Report how many lines in the data include the string "EVQLVESGGGLVQAGGSLRLSCVASGILYLFDRLAWYRQPPGNERDWVATIRYESTNYADSVKGRFTVSRDNAKNTLYLQMNSLEPEDTATYYCWDSSDDIWGQGTLVTVSS", and add nothing else.

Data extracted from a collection
********************

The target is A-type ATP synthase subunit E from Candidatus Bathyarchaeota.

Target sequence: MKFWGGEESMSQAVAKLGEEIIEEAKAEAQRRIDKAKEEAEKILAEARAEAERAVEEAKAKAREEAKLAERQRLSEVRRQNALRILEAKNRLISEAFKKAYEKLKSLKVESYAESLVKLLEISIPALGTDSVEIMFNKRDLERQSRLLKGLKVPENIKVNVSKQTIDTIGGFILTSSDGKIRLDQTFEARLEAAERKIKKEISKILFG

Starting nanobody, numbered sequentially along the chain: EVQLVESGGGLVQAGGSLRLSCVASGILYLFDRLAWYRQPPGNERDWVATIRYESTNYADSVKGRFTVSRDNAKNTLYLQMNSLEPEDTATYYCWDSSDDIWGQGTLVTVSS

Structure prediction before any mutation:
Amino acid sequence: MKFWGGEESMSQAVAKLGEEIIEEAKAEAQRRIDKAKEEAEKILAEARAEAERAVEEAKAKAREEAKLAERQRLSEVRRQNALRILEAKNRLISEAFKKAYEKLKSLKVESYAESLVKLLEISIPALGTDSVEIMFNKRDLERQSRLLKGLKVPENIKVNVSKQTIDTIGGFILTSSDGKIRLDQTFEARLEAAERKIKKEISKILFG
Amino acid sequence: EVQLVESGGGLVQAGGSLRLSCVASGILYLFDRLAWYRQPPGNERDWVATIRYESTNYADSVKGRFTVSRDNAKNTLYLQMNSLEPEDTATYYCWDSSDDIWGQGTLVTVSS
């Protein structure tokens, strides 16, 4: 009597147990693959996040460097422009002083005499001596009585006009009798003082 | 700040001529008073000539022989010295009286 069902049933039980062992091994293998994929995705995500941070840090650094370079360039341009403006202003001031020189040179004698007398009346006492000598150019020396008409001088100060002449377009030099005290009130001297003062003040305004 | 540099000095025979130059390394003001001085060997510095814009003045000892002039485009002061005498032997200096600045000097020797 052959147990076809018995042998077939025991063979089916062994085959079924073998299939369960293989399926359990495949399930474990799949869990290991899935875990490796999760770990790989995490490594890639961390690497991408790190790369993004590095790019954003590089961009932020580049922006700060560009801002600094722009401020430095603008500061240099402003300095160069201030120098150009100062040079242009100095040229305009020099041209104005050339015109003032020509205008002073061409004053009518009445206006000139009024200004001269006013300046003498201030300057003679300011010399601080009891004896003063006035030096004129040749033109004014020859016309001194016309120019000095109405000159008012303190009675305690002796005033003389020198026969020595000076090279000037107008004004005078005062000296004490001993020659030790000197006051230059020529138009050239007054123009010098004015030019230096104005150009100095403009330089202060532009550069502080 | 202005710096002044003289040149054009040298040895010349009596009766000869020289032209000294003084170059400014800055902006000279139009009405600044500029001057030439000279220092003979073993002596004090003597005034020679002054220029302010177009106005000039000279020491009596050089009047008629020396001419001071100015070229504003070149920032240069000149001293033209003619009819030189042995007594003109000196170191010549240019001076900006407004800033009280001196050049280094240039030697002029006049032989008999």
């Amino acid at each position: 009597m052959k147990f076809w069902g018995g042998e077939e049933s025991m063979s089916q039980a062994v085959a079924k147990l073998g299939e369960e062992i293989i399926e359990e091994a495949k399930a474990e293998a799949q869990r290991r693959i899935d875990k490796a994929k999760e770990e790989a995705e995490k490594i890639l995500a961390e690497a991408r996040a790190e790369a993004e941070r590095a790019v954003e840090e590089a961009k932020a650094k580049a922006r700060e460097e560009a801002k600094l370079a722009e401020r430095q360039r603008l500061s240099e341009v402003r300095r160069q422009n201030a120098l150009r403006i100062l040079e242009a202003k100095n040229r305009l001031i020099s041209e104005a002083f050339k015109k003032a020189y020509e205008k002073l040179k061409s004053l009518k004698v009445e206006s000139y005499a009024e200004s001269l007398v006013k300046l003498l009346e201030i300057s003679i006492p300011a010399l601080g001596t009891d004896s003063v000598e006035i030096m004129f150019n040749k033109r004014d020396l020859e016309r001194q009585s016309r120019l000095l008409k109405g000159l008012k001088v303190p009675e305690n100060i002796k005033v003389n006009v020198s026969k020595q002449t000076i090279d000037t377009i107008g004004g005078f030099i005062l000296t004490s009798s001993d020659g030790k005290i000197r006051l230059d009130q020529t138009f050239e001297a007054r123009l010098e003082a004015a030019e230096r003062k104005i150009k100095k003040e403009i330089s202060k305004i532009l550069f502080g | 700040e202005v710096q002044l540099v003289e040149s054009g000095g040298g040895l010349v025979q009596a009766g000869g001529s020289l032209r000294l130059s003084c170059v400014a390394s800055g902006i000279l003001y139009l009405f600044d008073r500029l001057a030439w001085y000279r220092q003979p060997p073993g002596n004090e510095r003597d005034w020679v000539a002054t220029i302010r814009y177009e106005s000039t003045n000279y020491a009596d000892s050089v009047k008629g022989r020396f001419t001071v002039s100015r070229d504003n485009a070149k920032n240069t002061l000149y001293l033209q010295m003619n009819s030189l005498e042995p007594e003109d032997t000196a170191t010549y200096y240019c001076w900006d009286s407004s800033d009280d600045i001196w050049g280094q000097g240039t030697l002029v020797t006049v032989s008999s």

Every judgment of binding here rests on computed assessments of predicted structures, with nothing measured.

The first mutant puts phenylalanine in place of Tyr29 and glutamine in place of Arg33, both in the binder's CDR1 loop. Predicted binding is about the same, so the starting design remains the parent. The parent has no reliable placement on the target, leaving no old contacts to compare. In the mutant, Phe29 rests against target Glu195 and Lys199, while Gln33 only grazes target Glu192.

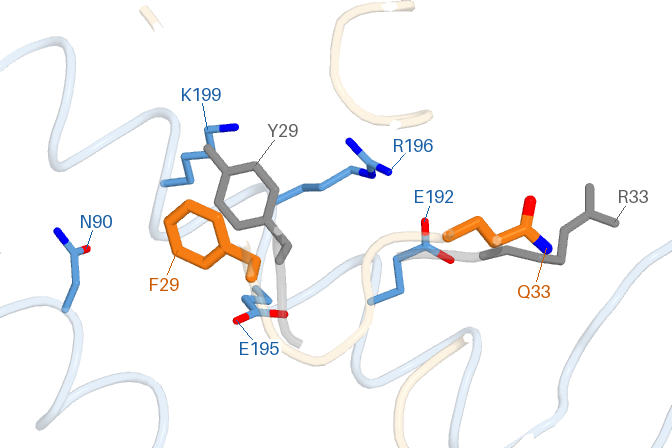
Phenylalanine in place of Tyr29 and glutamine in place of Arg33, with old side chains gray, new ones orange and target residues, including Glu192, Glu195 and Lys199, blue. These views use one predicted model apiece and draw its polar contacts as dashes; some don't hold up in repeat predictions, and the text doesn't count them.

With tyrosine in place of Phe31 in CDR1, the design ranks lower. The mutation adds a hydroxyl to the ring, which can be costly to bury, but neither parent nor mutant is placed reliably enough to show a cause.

********************

Exercise result
2